17th place at Eurovision for the U.K.? Fair enough, we weren’t the Wurst.

View From the Midden – rural affairs with MTV (Meikle Wartle Television) presenter JOCK ALEXANDER

It hiz been an international wikend in the village. On Setterday nicht, a’bdy got thegither in Skittery Wullie’s Byre to watch the Eurovision Song Contest. We crackit open Shaky Tam’s vegetable wine, (or the Beetroot nouveau, as he likes to cry it), and settled doon ameen the nowt. A sleeping Aberdeen Angus maks a surprisingly comfy, if flatulent, footstool. I ken fit you’re thinking – fit aboot the smell? Well let me tell ye, the cows didna seem to mind it of aa.
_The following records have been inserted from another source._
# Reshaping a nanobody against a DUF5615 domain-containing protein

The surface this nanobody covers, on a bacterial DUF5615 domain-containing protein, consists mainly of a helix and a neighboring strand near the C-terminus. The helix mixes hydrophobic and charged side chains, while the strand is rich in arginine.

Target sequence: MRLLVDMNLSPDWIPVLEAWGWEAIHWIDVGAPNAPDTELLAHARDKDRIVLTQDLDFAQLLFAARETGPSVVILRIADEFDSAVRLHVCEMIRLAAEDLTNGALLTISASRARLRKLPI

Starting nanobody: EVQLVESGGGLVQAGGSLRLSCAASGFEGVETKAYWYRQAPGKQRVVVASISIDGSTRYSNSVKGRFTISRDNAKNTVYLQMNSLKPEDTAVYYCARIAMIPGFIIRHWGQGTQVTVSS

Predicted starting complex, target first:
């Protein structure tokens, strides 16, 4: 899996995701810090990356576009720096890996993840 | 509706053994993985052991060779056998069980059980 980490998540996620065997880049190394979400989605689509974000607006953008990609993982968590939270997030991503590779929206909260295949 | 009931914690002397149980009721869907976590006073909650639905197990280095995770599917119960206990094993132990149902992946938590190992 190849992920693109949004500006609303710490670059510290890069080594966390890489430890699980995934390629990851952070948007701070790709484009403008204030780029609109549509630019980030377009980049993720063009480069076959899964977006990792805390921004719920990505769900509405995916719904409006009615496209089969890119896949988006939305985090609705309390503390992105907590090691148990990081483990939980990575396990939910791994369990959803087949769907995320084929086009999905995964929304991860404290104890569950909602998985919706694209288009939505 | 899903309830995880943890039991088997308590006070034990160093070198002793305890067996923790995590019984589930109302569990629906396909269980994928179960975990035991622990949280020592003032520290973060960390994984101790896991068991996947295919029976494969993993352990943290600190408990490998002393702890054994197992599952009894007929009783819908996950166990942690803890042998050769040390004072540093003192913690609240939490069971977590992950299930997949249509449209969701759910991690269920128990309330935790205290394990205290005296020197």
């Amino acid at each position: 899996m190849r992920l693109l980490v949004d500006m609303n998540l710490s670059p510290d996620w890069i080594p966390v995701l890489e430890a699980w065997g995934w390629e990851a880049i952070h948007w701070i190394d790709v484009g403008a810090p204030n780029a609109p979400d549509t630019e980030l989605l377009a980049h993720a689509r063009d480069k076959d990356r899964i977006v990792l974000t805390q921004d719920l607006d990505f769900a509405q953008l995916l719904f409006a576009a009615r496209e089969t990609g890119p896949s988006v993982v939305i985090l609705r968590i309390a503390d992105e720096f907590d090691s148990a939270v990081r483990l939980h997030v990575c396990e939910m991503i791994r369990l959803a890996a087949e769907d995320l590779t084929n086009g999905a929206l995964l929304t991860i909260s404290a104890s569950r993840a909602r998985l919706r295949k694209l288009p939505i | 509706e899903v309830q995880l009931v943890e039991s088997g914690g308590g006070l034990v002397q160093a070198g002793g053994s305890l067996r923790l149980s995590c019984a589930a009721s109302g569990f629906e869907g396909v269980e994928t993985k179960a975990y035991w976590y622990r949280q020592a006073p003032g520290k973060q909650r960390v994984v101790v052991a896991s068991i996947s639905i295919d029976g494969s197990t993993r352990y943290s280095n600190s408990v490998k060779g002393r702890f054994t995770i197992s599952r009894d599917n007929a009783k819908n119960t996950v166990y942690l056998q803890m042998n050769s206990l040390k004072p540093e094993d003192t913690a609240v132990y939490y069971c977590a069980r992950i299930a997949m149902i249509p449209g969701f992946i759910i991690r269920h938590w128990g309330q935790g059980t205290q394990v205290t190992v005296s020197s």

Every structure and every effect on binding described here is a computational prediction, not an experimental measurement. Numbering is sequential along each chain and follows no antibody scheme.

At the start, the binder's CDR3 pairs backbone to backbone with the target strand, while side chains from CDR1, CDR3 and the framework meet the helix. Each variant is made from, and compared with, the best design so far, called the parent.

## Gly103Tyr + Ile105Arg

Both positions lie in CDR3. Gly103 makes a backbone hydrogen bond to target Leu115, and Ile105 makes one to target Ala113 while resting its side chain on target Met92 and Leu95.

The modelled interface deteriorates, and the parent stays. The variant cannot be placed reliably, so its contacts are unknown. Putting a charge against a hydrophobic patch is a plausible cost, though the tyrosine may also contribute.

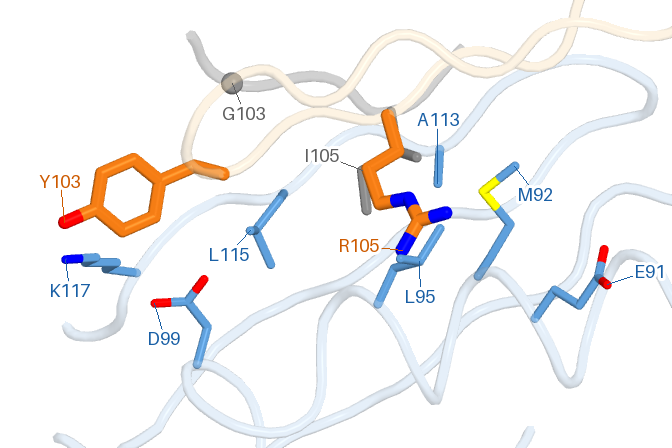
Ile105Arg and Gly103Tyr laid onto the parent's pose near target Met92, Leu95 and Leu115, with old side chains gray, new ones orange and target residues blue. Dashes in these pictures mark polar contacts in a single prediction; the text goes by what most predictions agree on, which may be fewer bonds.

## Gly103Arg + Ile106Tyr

Fit an amazing spectacle it wiz; flashing lights, smoke, and high-pitched screching. And eence we untangled Feel Moira fae the electric fence, we got to watching Eurovision, and losh, it wiz nearly as enertaining. I hid a lot of sympathy for the twa Russian quinies, fa not only hid to suffer some ill-nat’erd booing, but hid somehow managed to get their hair tangled thegither. If only Sheepie Henderson hid been there in Copenhagen, with his shears, he’d hiv freed them in nae time. Interestingly, the Polish entry divided the company alang the lines of sex. Folk fa like it thought they were magic. Although we were aa agreed that yon quine wizna ga’an to get much butter churned working the plunger like yon. There wiz a lot of support in the room for the British candidate, Molly Smitten-Downes, fa we thought wiz under marked. Mebbe she’d hiv got on better if she didna hae a surname that sounds like a disease of the udder.

But of course the surprise of the night wiz the runaway success of Conchita Wurst, the Austrian quine fa won the hale thing. Fit a performance she gave. I’ve nae seen onything so heart-felt and convincing since Tam tried to persuade the Sheriff nae to ban him for drink driving. Conchita’s victory wiz a triumph for bearded wifies awye. It left Feel Moira with tears streaming doon her face, not all of which could be attributed to the Byre’s methane-rich atmosphere. In a spontaneous display of unity and fellow feeling, we hoisted Feel Moira in the air. Which proved to be a mistake, cos she wiz still carrying a positive charge efter yon business with the electric fence. Athegither, an explosive night’s entertainment. Cheerio!

CAVA KENNY CORDINER, the footballer columnists’ football columnist.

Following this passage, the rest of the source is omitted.